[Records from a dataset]
━━━
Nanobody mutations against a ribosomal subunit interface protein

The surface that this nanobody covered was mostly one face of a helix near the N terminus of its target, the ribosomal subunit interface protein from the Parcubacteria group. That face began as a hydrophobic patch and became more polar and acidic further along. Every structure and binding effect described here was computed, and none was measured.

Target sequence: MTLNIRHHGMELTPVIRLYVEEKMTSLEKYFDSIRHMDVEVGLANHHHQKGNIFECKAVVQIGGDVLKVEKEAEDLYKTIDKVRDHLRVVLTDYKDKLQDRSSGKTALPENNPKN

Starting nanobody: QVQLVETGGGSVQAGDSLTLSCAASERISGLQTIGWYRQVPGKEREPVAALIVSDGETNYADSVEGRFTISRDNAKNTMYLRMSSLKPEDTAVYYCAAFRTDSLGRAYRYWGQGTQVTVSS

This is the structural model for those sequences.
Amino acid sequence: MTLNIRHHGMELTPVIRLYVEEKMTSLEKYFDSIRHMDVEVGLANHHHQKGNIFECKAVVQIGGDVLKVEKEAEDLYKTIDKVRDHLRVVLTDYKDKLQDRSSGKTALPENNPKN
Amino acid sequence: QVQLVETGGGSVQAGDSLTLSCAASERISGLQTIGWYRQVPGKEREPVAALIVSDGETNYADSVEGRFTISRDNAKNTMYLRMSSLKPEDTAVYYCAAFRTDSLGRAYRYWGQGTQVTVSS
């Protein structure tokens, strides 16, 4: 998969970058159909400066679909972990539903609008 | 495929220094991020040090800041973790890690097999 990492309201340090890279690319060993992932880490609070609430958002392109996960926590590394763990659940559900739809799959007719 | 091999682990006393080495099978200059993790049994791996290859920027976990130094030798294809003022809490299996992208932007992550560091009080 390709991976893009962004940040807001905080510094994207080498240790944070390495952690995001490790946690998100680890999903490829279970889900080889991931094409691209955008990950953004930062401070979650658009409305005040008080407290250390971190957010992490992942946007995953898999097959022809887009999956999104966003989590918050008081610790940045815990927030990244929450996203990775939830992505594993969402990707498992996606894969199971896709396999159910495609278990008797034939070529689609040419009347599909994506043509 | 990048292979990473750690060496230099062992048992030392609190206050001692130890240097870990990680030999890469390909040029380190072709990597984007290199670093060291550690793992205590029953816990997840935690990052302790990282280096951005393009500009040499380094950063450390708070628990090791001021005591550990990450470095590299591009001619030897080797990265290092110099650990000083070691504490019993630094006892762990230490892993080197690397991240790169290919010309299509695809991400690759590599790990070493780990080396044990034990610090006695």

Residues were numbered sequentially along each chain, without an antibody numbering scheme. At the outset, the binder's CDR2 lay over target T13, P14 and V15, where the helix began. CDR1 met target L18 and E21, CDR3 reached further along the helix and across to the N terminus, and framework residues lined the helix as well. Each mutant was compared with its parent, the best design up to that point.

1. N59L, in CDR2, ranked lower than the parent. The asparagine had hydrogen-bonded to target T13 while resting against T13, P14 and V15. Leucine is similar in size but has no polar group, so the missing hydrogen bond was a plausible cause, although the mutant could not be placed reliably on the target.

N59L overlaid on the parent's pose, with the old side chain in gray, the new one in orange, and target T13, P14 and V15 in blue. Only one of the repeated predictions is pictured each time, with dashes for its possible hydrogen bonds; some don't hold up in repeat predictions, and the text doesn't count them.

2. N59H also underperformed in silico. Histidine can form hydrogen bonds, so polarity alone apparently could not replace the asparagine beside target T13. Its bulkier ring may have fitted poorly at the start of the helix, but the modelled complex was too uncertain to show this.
━━━
WHAT YOU NEED TO DO
Among the lines above, please count those that contain the string "group" and write the number by itself.

RESPONSE TO THE EXERCISE
2